Amazon competes in multiple markets that raise conflict of interest concerns. Amazon acquired Whole Foods and this move appears to have caused Albertsons, Kroger, Gap, and Walgreens to announce cloud deals with Microsoft (source).
Google can use the perceived conflicts of interest to their advantage, however. They can approach retailers and other companies that Amazon competes against, and market GCP as an alternative to AWS. This could be validated through targeted messaging campaigns.
GCP vs Microsoft Azure
Microsoft benefits from its deep legacy investment in the enterprise sector. Windows has been the bedrock of corporate computing for decades – so it's no surprise that Azure fits enterprise needs so well. Google Cloud's profound expertise in metrics, data analytics, artificial intelligence, and machine learning, however, offers a crucial competitive advantage.
To capitalize on these competitive advantages, Google Cloud needs a better way to communicate them to decision-makers in large enterprises.
Why Google should consider acquiring Slack
Google buying Slack could secure a few key advantages and growth opportunities. Slack’s market cap is between $12-$13B on the estimated annual revenue of $401 million. It's a bargain price for the product that dominates the enterprise messaging market.
If Google acquires Slack, it can lock in small and mid-sized companies for decades. Considering how over 50% of S&P 500 companies will be replaced over the next 10 years, it makes sense for Google to continue actively marketing G suite to SMBs (source).
Google’s G Suite is easy to use, however, customers can't say the same about Google Chat. If you ever used Slack, switching to Google Chat is a nightmare scenario. This is why it's often the case that when Google buys a company that uses Slack, management struggles to get teams to use Google Chat instead of Slack.
It’s also worth noting that acquiring Slack and tightening its integration into G Suite, Google can better position themselves against Microsoft and their Teams solution that integrates into Office 365.
Making sense of it all
Google's efforts to capture more of the large enterprise market is paying off, however, in order to effectively compete against Microsoft and AWS, Google needs to develop an enterprise go-to-market strategy as part of their DNA.

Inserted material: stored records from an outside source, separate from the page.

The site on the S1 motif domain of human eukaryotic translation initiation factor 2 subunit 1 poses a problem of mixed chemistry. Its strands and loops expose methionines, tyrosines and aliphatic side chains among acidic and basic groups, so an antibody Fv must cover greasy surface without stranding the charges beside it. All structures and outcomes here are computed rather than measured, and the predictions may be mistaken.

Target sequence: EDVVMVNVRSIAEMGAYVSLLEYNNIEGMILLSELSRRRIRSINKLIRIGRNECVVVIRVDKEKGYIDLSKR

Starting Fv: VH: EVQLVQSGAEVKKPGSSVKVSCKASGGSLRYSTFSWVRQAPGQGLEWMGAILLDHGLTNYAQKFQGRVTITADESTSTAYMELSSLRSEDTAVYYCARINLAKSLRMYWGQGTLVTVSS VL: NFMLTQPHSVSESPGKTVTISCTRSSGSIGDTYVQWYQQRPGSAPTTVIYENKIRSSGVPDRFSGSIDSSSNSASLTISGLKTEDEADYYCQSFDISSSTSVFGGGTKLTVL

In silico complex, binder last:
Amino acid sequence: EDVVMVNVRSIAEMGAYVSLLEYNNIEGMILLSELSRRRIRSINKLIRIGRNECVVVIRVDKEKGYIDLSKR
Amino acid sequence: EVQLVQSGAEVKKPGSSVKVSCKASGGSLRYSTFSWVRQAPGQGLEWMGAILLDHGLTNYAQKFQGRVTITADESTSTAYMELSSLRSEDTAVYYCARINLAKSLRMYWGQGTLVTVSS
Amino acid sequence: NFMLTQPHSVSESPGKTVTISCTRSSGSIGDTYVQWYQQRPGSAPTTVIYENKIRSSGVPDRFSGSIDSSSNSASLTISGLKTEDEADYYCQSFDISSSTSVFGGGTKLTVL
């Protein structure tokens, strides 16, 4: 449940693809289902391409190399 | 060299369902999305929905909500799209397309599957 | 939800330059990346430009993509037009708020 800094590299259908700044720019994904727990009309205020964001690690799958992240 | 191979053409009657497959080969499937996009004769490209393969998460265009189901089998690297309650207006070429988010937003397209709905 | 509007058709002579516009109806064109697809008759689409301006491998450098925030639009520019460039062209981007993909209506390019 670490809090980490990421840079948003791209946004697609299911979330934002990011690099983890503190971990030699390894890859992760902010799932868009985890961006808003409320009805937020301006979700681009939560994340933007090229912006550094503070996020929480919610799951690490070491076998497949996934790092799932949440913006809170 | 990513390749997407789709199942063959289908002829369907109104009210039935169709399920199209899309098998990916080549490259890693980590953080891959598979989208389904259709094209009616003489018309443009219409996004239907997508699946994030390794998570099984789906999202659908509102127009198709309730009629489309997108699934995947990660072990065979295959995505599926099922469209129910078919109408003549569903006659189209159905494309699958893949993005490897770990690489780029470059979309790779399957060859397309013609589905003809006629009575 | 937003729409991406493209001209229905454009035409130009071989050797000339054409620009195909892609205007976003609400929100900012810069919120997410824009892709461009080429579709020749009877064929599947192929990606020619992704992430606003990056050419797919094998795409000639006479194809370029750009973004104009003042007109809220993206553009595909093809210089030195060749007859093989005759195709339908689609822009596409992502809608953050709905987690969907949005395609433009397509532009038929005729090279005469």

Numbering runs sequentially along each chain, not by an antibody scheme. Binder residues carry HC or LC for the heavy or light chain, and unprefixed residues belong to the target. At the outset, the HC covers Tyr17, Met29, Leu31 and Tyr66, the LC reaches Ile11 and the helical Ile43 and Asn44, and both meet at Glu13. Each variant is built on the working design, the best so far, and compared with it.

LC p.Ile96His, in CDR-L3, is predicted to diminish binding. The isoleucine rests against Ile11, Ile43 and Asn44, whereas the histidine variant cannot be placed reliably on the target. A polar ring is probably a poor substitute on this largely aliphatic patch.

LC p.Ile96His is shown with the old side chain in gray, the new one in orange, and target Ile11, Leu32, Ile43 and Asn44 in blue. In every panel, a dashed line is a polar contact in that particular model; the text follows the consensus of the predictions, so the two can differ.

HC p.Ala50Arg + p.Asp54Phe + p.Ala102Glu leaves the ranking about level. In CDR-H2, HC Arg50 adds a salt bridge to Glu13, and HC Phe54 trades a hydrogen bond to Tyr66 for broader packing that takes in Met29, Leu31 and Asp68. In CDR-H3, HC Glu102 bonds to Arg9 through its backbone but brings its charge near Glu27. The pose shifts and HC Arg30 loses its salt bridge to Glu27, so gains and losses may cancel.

This requires an understanding of their product’s core advantages, and also designing a strategy that communicates core competencies to the right decision-makers and influencers in markets where those features matter the most. As the switch to cloud solutions from on-premises offerings has a learning curve and upfront costs, many companies are hesitant to make the switch. By addressing these risks with extensive onboarding Google gains an opportunity to shorten the sales cycle also build strong relationships with customers that facilitate revenue growth over time.